Damn girl, you got it going on but your tag is priced high—too many awards inflate the ego? Grosset in the Clare Valley is considered by many the pinnacle of Riesling in Australia, including Langton’s, Australia’s leading classification authority on auction-worthy wines. It was definitely at the price point pinnacle of my Series, beating out the next highest wine by $20. Does Polish Hill merit the big bucks?
The nose is restrained, but the palate pops with what I have learned are the hallmarks of Clare Valley—lime and stone, and is bone dry. So what makes this bottle different from the rest? Balance, structure and intensity—Mikhail Baryshnikov posing as Riesling. Polish Hill waltzes seamlessly between wet-slate minerality, pressed-lime fruit and crisp acidity. While this is an impressive bottle and will age beautifully, $47 is a lot of money to drop on any wine, particularly one this young. Buy and hold, or mark your google calendar to wine-search a bottle on July 1st, 2014 at, say, noon? And invite me to your appointment, please. $46.95 at Sherry-Lehmann
LET’S DRINK THIS IN BARDEJOV, SLOVAKIA!
You are probably wondering where the heck is Bardejov and why anyone would go to Slovakia besides lascivious college kids looking for a hostel bunk. The answer is in the image, if beautiful, intact medieval villages woo you (they do me). There isn’t much to do there besides sit around and watch the passerby, so you want to have something good in your glass.

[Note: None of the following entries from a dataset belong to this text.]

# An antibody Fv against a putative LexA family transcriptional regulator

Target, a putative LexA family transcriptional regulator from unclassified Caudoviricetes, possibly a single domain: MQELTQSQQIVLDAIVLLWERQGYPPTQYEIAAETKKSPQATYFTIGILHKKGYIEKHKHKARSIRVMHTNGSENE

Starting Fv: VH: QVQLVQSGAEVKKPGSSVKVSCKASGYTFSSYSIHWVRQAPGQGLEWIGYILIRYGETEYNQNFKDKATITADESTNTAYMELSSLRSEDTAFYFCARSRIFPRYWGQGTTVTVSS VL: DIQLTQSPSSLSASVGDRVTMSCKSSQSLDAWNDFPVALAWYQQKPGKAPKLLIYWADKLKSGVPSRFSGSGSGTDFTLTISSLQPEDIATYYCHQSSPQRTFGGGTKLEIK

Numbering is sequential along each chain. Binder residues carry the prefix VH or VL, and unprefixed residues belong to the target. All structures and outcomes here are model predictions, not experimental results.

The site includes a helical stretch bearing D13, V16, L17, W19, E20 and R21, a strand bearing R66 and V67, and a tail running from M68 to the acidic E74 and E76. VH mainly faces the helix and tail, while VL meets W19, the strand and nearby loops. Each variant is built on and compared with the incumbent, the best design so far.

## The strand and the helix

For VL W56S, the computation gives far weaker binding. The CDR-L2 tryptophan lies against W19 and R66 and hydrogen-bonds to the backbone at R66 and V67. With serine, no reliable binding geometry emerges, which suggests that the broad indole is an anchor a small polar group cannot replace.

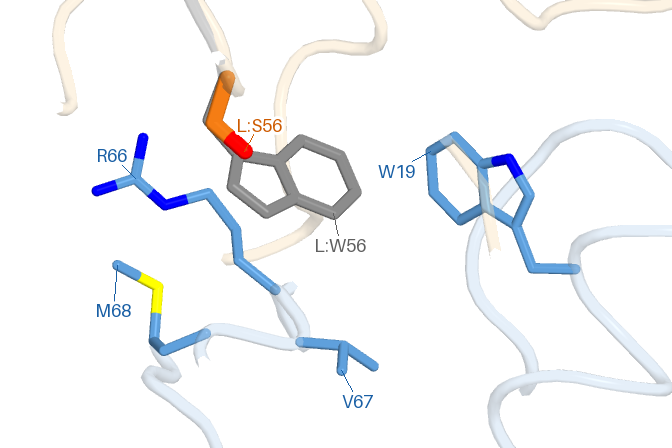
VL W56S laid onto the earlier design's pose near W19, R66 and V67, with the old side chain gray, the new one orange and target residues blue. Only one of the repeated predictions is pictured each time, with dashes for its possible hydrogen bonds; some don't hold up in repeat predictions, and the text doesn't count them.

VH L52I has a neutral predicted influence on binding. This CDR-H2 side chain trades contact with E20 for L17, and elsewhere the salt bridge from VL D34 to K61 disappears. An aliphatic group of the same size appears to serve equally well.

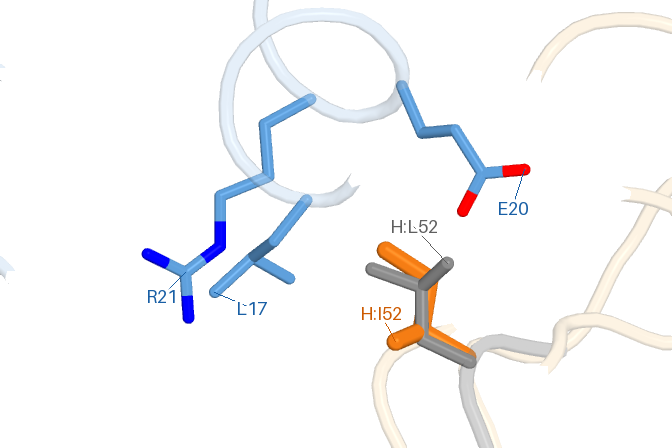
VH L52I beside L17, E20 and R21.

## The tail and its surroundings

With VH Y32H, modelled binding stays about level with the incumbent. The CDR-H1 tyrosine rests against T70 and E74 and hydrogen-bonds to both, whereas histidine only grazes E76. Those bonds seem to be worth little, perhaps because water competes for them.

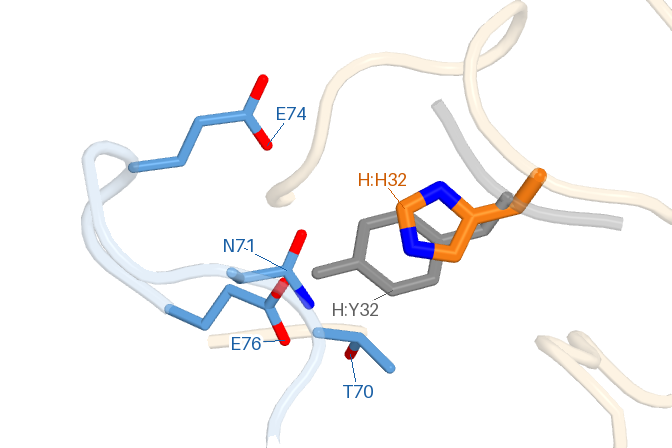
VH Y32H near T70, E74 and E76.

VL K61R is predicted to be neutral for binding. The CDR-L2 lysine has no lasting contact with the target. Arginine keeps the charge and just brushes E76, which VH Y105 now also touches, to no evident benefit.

Slovakia produces wine, but nothing great, yet, so Polish Hill will do nicely on a hot, Central European afternoon. Plus, the dry Riesling will cut the heaviness of Slovakian dumplings and bryndzové halušky (sheep cheese gnocchi), that you will find yourself over-eating.

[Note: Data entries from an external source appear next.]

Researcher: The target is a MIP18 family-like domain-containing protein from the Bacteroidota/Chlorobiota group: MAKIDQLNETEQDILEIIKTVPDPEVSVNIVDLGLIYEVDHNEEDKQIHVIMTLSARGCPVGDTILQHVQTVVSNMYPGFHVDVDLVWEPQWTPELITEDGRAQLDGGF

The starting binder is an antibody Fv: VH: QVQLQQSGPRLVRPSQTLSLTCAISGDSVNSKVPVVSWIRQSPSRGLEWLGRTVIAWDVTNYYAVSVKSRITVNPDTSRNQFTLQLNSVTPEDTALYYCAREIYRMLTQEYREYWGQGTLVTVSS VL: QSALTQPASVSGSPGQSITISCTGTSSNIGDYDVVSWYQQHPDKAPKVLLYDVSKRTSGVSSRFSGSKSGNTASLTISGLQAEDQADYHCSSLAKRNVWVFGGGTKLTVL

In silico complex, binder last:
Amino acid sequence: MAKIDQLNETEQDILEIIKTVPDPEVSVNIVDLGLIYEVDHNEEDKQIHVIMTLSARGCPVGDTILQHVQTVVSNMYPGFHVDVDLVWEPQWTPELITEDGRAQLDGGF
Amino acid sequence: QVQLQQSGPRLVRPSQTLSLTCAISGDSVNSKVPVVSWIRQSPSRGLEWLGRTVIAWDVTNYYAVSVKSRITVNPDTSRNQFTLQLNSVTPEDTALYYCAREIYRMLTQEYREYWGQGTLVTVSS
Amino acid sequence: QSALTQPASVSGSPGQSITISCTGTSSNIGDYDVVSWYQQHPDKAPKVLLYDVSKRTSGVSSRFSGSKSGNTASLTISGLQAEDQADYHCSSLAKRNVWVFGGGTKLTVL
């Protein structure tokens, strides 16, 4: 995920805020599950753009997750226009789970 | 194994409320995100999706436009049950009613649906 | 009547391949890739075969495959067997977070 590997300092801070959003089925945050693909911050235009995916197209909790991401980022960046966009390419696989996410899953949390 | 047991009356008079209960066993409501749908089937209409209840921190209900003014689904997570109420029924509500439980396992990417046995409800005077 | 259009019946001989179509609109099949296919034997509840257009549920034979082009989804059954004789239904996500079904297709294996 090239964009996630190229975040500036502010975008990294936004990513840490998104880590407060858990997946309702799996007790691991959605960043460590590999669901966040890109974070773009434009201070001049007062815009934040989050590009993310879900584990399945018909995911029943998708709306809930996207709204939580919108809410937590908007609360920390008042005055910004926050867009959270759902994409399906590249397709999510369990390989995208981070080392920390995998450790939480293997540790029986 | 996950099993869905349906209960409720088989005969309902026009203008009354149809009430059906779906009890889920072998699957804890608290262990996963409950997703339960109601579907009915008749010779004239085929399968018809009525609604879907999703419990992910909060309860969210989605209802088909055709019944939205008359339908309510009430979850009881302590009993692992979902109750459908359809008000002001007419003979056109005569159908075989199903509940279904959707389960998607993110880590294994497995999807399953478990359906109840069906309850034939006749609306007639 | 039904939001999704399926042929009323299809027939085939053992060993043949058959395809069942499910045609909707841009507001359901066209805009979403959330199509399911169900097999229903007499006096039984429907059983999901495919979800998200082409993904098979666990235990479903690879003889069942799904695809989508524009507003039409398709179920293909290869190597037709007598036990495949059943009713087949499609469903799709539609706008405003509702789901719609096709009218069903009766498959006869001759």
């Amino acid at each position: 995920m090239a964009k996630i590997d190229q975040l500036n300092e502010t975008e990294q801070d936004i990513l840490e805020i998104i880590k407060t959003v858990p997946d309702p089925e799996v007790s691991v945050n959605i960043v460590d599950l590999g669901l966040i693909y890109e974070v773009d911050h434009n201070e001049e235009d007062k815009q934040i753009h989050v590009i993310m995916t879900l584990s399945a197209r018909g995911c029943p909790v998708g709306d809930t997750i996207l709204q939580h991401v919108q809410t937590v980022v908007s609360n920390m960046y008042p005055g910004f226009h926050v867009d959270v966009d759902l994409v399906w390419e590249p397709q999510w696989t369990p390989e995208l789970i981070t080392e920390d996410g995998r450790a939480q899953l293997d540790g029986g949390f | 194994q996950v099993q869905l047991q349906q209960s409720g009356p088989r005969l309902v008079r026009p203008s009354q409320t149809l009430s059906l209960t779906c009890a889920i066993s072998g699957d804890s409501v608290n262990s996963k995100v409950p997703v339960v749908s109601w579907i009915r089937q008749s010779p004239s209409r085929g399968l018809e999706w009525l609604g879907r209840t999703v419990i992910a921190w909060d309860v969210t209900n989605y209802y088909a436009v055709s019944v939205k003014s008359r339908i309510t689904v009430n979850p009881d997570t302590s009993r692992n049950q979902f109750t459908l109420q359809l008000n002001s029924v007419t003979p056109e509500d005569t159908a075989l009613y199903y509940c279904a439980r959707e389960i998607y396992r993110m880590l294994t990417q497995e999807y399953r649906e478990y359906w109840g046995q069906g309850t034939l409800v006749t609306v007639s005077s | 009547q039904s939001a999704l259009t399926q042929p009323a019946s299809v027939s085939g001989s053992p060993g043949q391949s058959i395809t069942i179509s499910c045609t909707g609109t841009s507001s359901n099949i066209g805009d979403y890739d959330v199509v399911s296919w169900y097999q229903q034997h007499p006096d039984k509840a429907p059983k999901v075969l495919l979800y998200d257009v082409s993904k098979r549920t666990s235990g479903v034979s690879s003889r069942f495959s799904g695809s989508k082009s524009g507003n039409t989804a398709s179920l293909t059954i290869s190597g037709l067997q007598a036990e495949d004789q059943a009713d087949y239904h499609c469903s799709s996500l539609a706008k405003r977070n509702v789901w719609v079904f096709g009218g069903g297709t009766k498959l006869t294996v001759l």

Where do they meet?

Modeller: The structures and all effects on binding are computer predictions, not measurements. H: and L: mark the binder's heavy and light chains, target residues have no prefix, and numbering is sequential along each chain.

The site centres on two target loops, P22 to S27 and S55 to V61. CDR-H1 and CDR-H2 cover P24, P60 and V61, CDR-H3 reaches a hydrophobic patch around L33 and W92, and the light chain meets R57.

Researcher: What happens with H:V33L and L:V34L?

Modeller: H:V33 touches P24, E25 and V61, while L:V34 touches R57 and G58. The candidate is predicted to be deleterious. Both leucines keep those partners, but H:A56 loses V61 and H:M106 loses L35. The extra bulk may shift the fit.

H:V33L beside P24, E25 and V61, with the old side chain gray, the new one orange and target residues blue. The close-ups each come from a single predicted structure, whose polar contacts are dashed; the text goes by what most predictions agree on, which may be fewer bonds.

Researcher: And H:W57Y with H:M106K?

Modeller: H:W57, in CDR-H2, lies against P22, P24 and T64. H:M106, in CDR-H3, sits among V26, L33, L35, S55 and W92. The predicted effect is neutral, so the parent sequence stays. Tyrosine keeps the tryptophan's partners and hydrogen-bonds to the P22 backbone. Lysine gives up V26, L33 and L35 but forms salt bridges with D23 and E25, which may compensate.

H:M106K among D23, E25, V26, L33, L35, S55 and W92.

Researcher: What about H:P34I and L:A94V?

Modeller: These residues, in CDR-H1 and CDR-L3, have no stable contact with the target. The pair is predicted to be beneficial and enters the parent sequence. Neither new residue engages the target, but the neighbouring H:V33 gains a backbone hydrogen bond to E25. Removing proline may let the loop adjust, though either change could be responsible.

Finally, a bottle from the Clare Valley! Wakefield Riesling is brought to us by Taylors Wines, three generations of winemakers who believe the terra rossa soil (red brown loam over limestone) of the region is conducive to premium wine production. By the way, if you are looking for other Taylor wines in North America, you won’t find them—due to trademark restrictions, they have to go by Wakefield up ‘round these parts.
How does she taste? This bottle is alive—all the energy of a red-bull without the caffeine. Her fragrance is evocative of fresh picked lemons and chiseled limestone. The acidity is fresh, exciting and pricks the tongue like a Sichuan peppercorn. Bursting with grapefruit and lime, delivered on a long finish, this bottle is still young at four years old—I could easily drink this for another five. Pick up a case and taste the fireworks. $15.29 at Wine.com.
LET’S DRINK THIS IN BEIJING, CHINA!
Riesling and spicy food are a natural duo, so let’s get down to business in China—they could use a few good bottles of wine over there. Not only can you find fiery cuisine in China, but a summer day in Beijing can feel like your skin and lungs are ablaze as well. With the sky a yellow haze that blankets your head like the breath of a 1000 smokers, a cold glass of Riesling is perfect for squelching the heat of Beijing’s midsummer days, or as a reward after a stiflingly hot hike up the steep stairs of the Great Wall.